00:26:47Guest:So he hits the finish that he mentioned, and it was one, two, kick out.
00:26:51Guest:He's still got two more in the chamber.
00:26:53Guest:And each time...
00:26:54Guest:This guy gets some shine, gets ready to build.
00:26:57Guest:Then, I forget, he went for a move where maybe it was his moonsault he missed.
00:27:03Guest:And he gets up and Chris is going like this.
00:27:06Guest:Like he's going to hit him with this spinning elbow.
00:27:09Guest:And the crowd immediately is booing the shit out of the match because they're like, now we know the end.
00:27:15Guest:This is it.
00:27:16Guest:Now I can boo Chris because he's going to win and he's the heel.
00:27:19Guest:And it fucked up.
00:27:20Guest:He didn't get the move.
00:27:21Guest:The kid gets out of it again.
00:27:22Guest:And now it's all over.
00:27:24Guest:You're ripping up the crowd again.
00:27:26Guest:This is what I've been trying to let you in on my enjoyment of this as to why I like it so much.
00:27:33Guest:And it's this, exactly this.
00:27:34Guest:But once again, like we said, it's the story that we're telling.
00:27:37Guest:You called it as a fan watching.
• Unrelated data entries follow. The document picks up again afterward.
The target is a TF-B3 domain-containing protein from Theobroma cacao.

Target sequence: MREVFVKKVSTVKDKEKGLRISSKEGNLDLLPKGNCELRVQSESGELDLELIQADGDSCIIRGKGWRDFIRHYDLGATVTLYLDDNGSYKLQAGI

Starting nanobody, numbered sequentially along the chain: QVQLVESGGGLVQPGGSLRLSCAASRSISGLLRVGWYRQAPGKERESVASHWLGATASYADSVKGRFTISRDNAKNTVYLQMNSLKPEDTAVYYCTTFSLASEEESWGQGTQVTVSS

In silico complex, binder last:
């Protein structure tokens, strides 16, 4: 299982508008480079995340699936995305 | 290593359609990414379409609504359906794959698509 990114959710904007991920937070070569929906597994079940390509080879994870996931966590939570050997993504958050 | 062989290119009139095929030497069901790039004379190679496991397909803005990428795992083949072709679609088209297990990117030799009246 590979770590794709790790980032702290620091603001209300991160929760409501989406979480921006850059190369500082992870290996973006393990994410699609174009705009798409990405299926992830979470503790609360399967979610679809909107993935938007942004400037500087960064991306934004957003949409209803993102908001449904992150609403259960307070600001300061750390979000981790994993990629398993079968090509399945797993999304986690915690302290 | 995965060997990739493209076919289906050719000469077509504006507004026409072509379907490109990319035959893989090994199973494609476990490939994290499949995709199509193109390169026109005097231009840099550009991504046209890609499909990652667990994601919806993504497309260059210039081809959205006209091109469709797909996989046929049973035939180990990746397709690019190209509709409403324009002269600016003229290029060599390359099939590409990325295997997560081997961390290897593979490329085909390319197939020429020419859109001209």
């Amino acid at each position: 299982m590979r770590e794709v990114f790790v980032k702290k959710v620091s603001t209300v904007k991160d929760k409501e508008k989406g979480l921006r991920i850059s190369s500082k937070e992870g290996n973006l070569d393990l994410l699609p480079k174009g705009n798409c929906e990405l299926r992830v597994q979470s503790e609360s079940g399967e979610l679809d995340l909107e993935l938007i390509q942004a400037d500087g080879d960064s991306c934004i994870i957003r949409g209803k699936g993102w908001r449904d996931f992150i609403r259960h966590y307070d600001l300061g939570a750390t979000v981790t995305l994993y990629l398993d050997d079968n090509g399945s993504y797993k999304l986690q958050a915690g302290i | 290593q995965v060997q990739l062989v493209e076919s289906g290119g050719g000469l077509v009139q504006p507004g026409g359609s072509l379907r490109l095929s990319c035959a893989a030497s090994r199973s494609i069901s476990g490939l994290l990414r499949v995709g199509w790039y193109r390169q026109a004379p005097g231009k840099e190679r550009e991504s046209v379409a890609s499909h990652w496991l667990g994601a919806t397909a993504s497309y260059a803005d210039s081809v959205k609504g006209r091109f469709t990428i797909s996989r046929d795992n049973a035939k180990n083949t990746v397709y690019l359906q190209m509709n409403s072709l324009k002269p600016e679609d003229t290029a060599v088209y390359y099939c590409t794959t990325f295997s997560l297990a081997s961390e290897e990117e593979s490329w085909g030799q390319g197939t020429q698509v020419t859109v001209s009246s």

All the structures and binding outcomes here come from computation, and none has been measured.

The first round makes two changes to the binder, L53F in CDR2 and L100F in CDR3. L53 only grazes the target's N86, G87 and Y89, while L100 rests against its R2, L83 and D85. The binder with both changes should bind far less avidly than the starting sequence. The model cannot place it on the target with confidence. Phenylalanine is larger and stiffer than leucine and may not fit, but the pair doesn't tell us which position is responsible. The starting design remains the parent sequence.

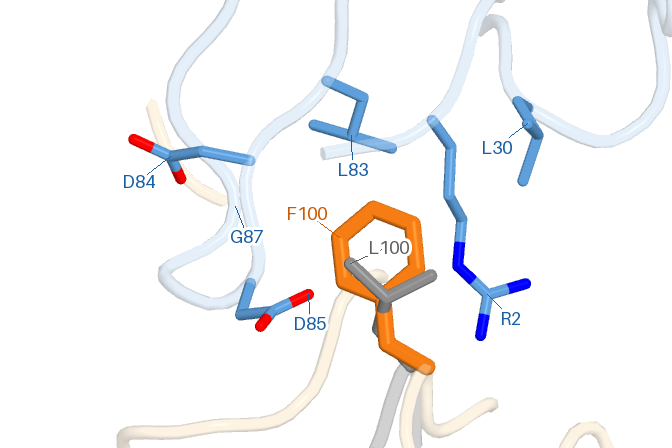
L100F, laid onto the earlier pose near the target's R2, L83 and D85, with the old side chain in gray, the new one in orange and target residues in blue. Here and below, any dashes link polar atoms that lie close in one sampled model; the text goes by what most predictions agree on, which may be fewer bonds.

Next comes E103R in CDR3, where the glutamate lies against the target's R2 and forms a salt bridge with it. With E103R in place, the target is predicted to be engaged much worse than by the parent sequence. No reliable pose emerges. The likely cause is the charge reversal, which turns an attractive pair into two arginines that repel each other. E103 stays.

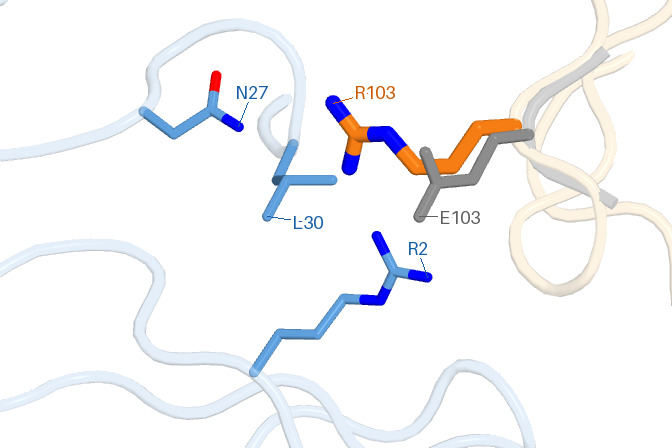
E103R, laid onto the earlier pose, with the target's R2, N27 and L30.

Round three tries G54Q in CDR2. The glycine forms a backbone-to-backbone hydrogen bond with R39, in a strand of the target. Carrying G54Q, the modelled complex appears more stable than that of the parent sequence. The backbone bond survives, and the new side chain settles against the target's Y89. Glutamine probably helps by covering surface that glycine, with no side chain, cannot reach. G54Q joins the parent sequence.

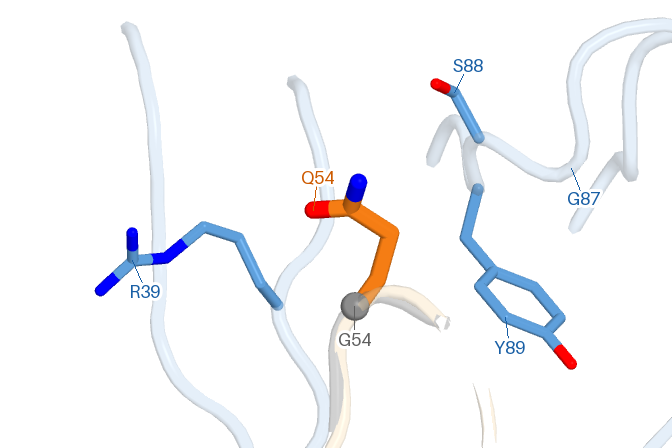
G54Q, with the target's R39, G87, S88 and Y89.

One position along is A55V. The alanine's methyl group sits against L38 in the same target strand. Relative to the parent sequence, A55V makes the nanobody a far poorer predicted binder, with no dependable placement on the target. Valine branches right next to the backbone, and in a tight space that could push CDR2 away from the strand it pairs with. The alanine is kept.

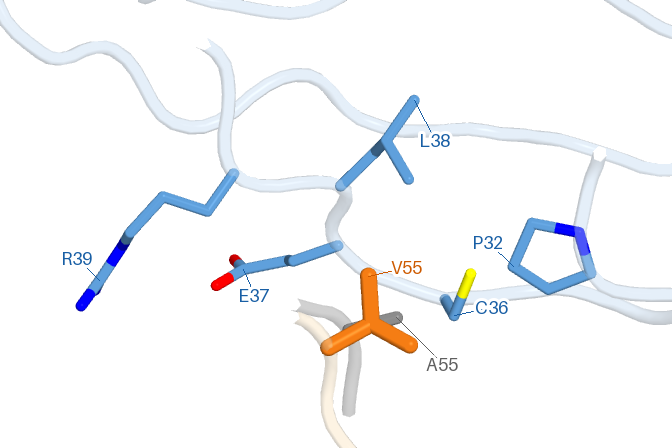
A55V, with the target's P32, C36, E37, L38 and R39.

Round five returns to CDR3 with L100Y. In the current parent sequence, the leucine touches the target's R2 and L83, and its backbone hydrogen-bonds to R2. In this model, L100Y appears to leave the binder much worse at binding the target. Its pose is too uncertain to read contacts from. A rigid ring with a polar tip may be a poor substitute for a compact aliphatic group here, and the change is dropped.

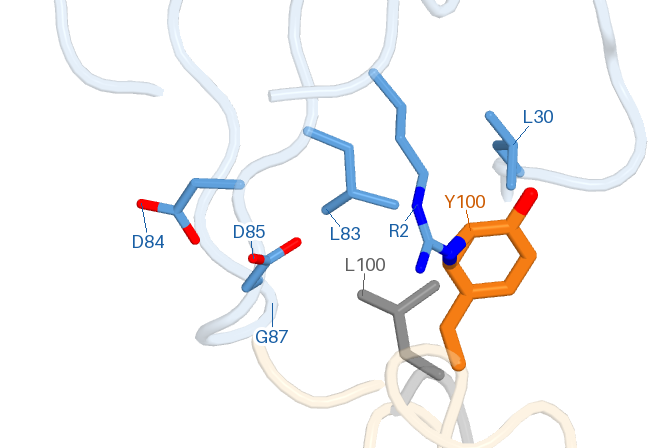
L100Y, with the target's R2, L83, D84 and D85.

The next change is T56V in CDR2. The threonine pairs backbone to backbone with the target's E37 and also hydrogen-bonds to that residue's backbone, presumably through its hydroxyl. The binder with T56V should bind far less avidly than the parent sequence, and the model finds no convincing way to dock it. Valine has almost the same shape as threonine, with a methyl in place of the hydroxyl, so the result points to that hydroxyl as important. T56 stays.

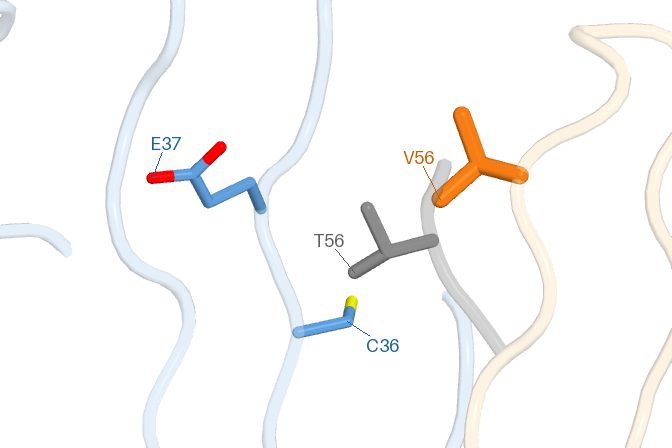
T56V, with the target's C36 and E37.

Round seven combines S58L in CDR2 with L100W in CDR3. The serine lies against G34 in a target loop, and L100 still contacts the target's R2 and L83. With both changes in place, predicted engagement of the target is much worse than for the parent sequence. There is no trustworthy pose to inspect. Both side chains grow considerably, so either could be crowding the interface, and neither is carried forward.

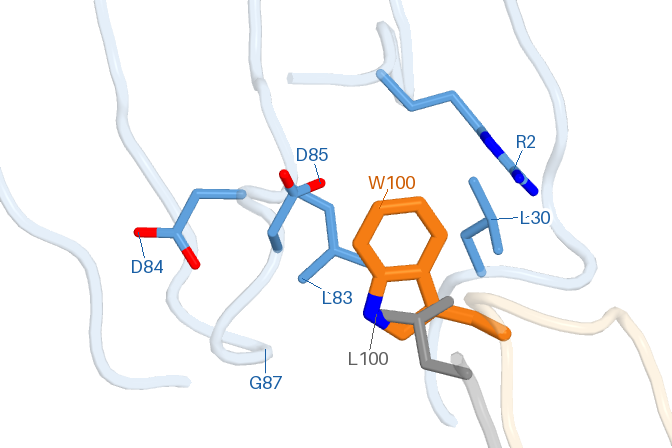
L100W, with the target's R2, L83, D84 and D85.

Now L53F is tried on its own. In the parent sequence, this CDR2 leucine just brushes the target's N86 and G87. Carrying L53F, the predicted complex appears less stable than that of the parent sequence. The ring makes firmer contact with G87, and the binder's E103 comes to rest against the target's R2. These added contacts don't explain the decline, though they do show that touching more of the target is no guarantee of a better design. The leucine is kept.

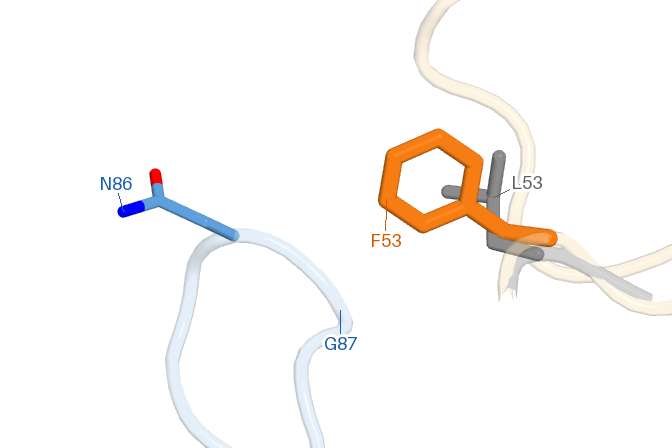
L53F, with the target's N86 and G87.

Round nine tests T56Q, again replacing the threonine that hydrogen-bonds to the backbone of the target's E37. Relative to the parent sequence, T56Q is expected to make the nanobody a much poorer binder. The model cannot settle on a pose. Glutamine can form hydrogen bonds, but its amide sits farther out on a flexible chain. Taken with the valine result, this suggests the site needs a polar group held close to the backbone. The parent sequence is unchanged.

00:27:39Guest:There's no way this guy is going to win.
00:27:41Guest:Yeah.
00:27:42Guest:But what if he did?
00:27:43Guest:And then suddenly it's like, this guy could win, but he still won't.
00:27:47Guest:Like, we know what's going to happen.
00:27:49Guest:Jericho's going to make him look great, and then the next week we've got a new guy.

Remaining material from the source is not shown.